CG: That's the big muddle with politicians. Publicly, they still
praise globalisation, hyper-mobility - yet often they don't believe in
it themselves. They know that the discourse is too much at variance
with the ground realities. And that is exactly the reason why the
popular classes don't lend any credence or authority to the elites,
and don't expect anything from them either. They just have to look
at their own lives and surroundings to see that globalisation is a
failure.

When one explains to a government minister what is happening in deep
France, they don't refute the account, but they are simply lost. They
can't even figure out how it would be possible to backtrack: the whole
technostructure is built on metropolisation and globalisation. So they
are in a constant 'keep on forging ahead' mood [***]. According to
them, the only way out is more mobility, more digitalisation ... as
if a broadband connection was enough to be a stakeholder in the world
economy, whether Manhattan or in a godforsaken provincial backwater.

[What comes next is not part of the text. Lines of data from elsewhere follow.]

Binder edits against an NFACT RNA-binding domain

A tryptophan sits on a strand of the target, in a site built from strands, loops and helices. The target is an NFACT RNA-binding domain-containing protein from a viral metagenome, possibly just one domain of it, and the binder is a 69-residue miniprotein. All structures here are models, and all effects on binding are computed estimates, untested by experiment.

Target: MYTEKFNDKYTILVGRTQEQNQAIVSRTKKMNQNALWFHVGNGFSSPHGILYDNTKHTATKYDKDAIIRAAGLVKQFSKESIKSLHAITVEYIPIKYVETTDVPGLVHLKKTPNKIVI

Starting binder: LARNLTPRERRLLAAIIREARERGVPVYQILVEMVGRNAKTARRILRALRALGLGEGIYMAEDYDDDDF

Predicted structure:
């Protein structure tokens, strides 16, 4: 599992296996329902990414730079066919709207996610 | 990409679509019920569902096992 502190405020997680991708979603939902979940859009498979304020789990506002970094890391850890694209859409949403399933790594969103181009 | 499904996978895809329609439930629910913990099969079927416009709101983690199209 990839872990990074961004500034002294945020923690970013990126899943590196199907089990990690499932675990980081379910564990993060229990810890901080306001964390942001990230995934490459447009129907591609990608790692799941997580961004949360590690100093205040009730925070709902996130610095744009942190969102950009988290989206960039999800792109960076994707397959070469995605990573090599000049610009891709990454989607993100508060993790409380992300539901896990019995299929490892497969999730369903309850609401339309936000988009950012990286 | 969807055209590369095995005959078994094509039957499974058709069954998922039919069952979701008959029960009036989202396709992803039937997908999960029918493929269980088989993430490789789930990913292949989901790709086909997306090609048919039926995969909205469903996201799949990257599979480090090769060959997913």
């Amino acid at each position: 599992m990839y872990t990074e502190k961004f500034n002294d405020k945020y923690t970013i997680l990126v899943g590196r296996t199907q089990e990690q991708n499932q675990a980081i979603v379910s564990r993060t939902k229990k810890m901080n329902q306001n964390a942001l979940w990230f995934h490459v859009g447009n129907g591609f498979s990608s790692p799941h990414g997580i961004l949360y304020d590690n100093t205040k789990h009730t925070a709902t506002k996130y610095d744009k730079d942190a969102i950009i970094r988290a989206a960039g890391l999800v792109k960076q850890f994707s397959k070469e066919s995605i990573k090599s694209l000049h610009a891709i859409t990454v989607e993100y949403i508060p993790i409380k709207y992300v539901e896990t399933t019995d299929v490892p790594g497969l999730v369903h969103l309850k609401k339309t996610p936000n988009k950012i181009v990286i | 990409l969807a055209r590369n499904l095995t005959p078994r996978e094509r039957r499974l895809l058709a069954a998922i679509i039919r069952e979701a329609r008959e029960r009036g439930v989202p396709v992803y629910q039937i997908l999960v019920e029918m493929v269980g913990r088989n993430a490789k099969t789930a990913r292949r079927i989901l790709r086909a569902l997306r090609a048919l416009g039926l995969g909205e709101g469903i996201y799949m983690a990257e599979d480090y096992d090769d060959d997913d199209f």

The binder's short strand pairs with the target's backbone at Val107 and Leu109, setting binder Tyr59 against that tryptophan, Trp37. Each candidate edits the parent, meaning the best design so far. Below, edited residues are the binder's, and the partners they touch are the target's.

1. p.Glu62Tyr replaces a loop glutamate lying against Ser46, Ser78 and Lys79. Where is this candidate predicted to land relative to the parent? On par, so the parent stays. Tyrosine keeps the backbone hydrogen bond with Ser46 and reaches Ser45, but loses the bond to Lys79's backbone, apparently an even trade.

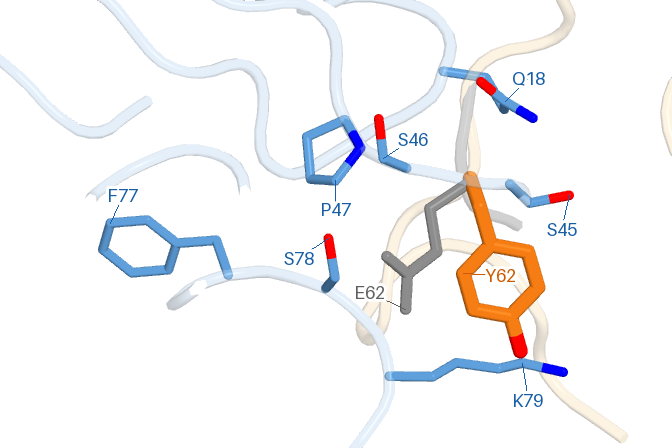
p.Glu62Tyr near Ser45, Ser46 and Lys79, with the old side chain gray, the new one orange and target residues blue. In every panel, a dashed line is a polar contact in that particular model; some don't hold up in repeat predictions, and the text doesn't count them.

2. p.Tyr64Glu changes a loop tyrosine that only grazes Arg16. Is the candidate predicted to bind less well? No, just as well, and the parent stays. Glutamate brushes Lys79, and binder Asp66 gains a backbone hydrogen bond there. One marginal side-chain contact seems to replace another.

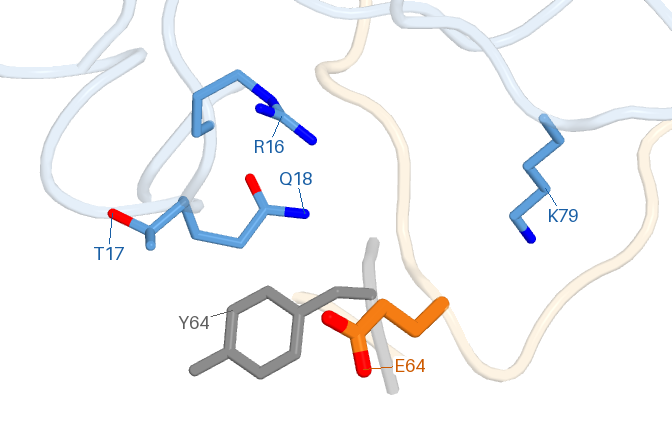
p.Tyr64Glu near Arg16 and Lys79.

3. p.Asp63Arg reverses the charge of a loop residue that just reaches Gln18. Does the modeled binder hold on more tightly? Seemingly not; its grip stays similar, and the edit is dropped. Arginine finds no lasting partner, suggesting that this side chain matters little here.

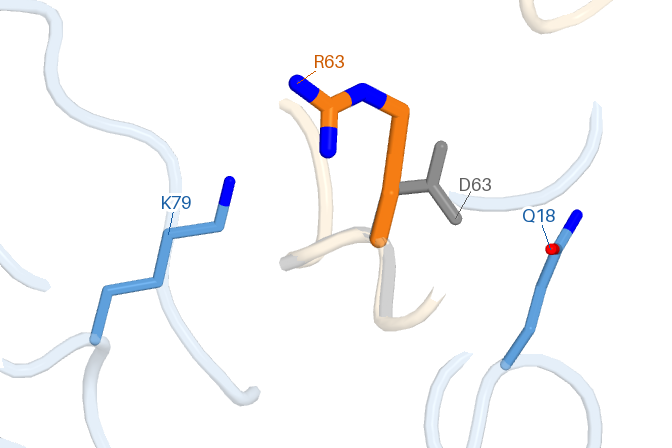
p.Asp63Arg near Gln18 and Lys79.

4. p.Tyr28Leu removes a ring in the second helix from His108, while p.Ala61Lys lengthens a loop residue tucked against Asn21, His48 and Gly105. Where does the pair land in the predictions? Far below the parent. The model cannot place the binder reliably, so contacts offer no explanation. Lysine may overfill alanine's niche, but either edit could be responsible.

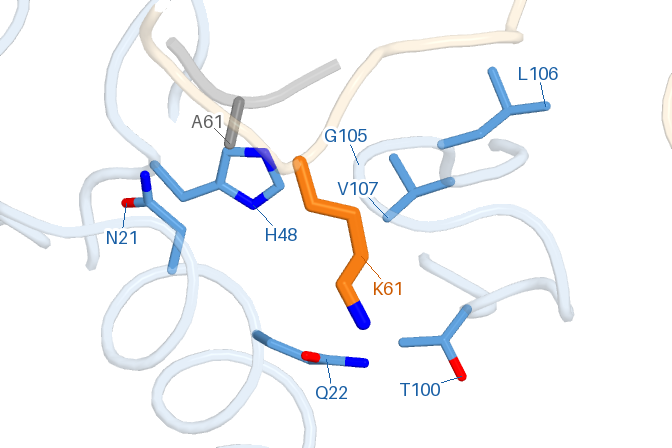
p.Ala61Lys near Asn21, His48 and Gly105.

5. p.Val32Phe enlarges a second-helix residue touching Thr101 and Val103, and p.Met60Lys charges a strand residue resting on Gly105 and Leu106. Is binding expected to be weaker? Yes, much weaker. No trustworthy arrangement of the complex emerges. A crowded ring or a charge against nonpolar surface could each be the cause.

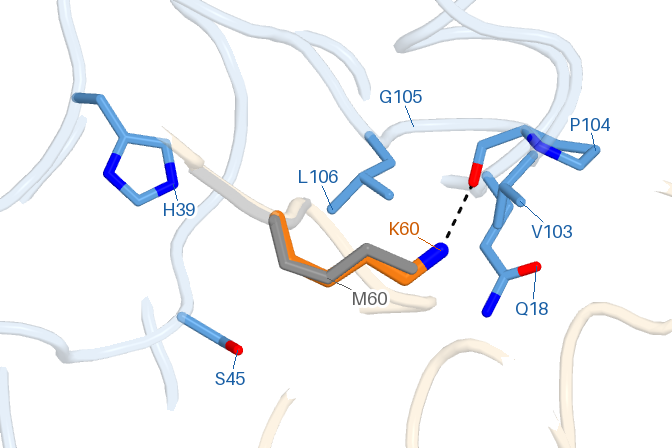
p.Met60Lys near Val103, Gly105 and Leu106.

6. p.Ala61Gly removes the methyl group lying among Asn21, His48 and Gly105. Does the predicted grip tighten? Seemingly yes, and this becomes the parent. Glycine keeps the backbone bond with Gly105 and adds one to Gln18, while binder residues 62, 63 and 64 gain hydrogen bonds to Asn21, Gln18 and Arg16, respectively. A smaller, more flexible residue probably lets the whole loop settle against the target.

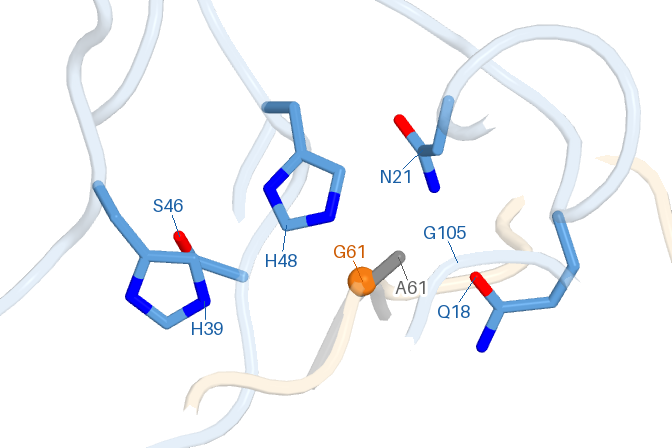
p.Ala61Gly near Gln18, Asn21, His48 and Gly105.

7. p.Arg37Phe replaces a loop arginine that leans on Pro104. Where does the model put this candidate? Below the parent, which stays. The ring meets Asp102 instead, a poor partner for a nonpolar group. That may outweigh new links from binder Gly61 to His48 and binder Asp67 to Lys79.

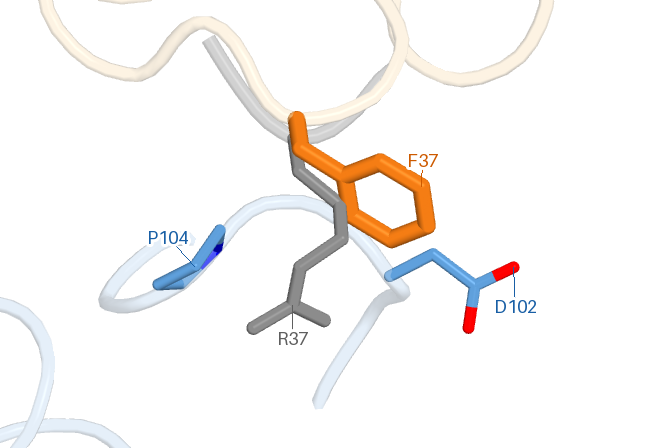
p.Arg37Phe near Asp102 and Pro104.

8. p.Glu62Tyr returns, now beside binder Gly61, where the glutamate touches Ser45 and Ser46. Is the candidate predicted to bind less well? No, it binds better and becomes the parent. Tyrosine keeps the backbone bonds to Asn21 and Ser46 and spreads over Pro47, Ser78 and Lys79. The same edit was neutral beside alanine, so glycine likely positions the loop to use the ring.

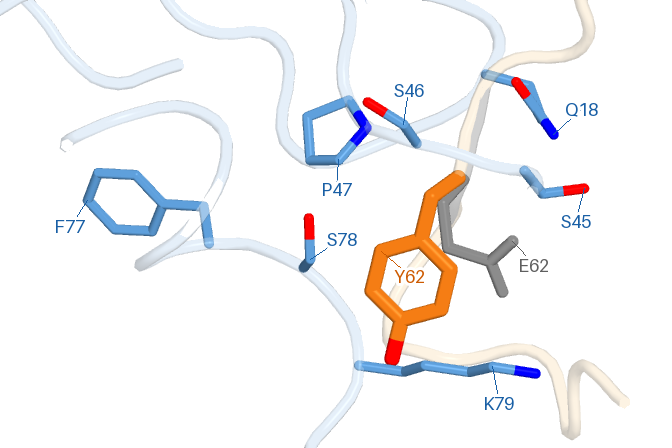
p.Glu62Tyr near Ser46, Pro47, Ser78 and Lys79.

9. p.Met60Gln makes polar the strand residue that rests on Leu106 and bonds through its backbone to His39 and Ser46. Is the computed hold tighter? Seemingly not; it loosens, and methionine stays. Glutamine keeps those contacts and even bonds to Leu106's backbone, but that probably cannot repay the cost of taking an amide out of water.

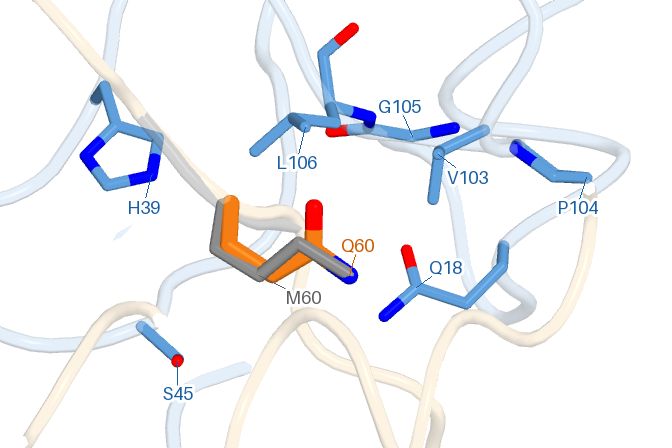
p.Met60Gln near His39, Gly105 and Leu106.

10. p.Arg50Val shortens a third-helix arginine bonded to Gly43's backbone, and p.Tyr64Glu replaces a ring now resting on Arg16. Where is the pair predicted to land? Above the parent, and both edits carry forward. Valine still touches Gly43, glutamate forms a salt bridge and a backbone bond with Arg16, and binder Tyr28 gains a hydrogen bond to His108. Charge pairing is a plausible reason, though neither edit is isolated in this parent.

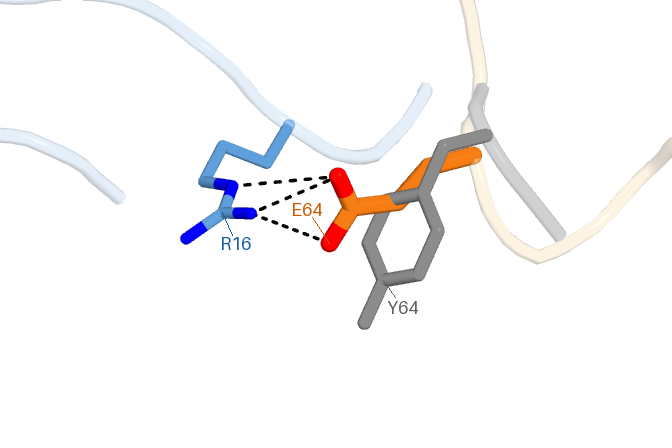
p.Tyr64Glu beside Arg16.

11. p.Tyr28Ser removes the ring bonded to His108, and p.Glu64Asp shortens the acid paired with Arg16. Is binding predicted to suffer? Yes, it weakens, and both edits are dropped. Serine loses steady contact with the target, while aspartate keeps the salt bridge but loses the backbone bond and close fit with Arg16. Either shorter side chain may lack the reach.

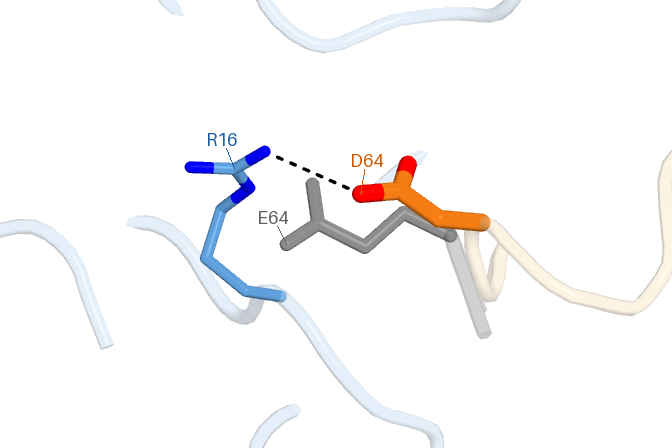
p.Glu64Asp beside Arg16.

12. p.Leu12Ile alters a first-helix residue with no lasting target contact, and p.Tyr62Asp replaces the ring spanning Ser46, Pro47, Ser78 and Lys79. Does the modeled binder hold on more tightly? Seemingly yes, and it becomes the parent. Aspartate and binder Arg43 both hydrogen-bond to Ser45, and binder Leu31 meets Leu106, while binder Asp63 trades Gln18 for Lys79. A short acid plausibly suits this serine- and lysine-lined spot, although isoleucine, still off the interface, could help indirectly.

But if you start questioning the prevailing neo-liberal 'happy'
globalisation model [****] and that of the 'open' society, then you're
branded luddite, uncool, retrograde believer is a 'closed' backward
society, etc. In fact, behind the smiling mask of the 'open' society
lurks the herd mentality of the new bourgeoisie, concentrated in the
metropolises, and protecting its class interests just as the old
bourgeoisie did yesterday.

Q: But how to go against the forces that widen the social and
territorial divides? Which kind of counter-measures would you suggest
to reign in metropolisation and globalisation?

CG: Change should come from below. It is not for me to give lessons to
people and territories that are very diverse. People can make things
out for themselves, thank you very much. They know best about their
social, economic, cultural realities. If you want to lessen tensions
that would be the very first thing you should look at. Yet periphery
France is being totally side-stepped by the parties of government
(sc.: whether right or left). The political class holds territories
outside the metropolises for a negligible quantity in economic terms,
and has taken its leave from the popular classes which are by now
completely disenfranchised, and express that by either not voting,
or voting for extremist parties. The majority of the people have
zero confidence in the media, in the scientific community, or in the
political parties. People simply say no.

Facing de-legitimization, the political class waxes irate and gets
ever more contemptuous of the masses. One could witness that with the
totally irrational responses to Brexit: the elites blackball those who
oppose globalisation and wish to exit the EU, accusing them of being
xenophobes, morons, illiterates, nitwits with zero understanding, etc.
etc. This violence of the elites is a sure sign that 'the France from
above' [*****] is brittle: every system under stress tends to get
tough with its opponents.

But the media and political class will not be able to go on for long
time in that direction, reality will overtake it sooner or later.
A system that no longer includes the majority does not last very
long. The economic model based on metropolisation and globalsiation,
despite the riches it creates, does not 'make society'. It cannot be
sustainable.

Q&D translation by Patrice Riemens
Amsterdam, October 19, 2016.




..........

[*] https://fr.wikipedia.org/wiki/Christophe_Guilluy

[**] Guilluy's main argument being that the neo-liberal economy is 
draining all resources towards the big cities (the 'metropolises') where 
power and money and the upper classes are concentrating/ed. The rest is 
simply abandoned to its own devices, both in terms of people and of 
territories.

[***] or in other words, back to Yanis Varoufakis' genial formula 
"Extend and Pretend" ...

[****] title of a famous book by the infamous liberal thinker Alain Minc 
("the market is the natural state of society, democracy is not")

[*****] title of CG's book this interview is about.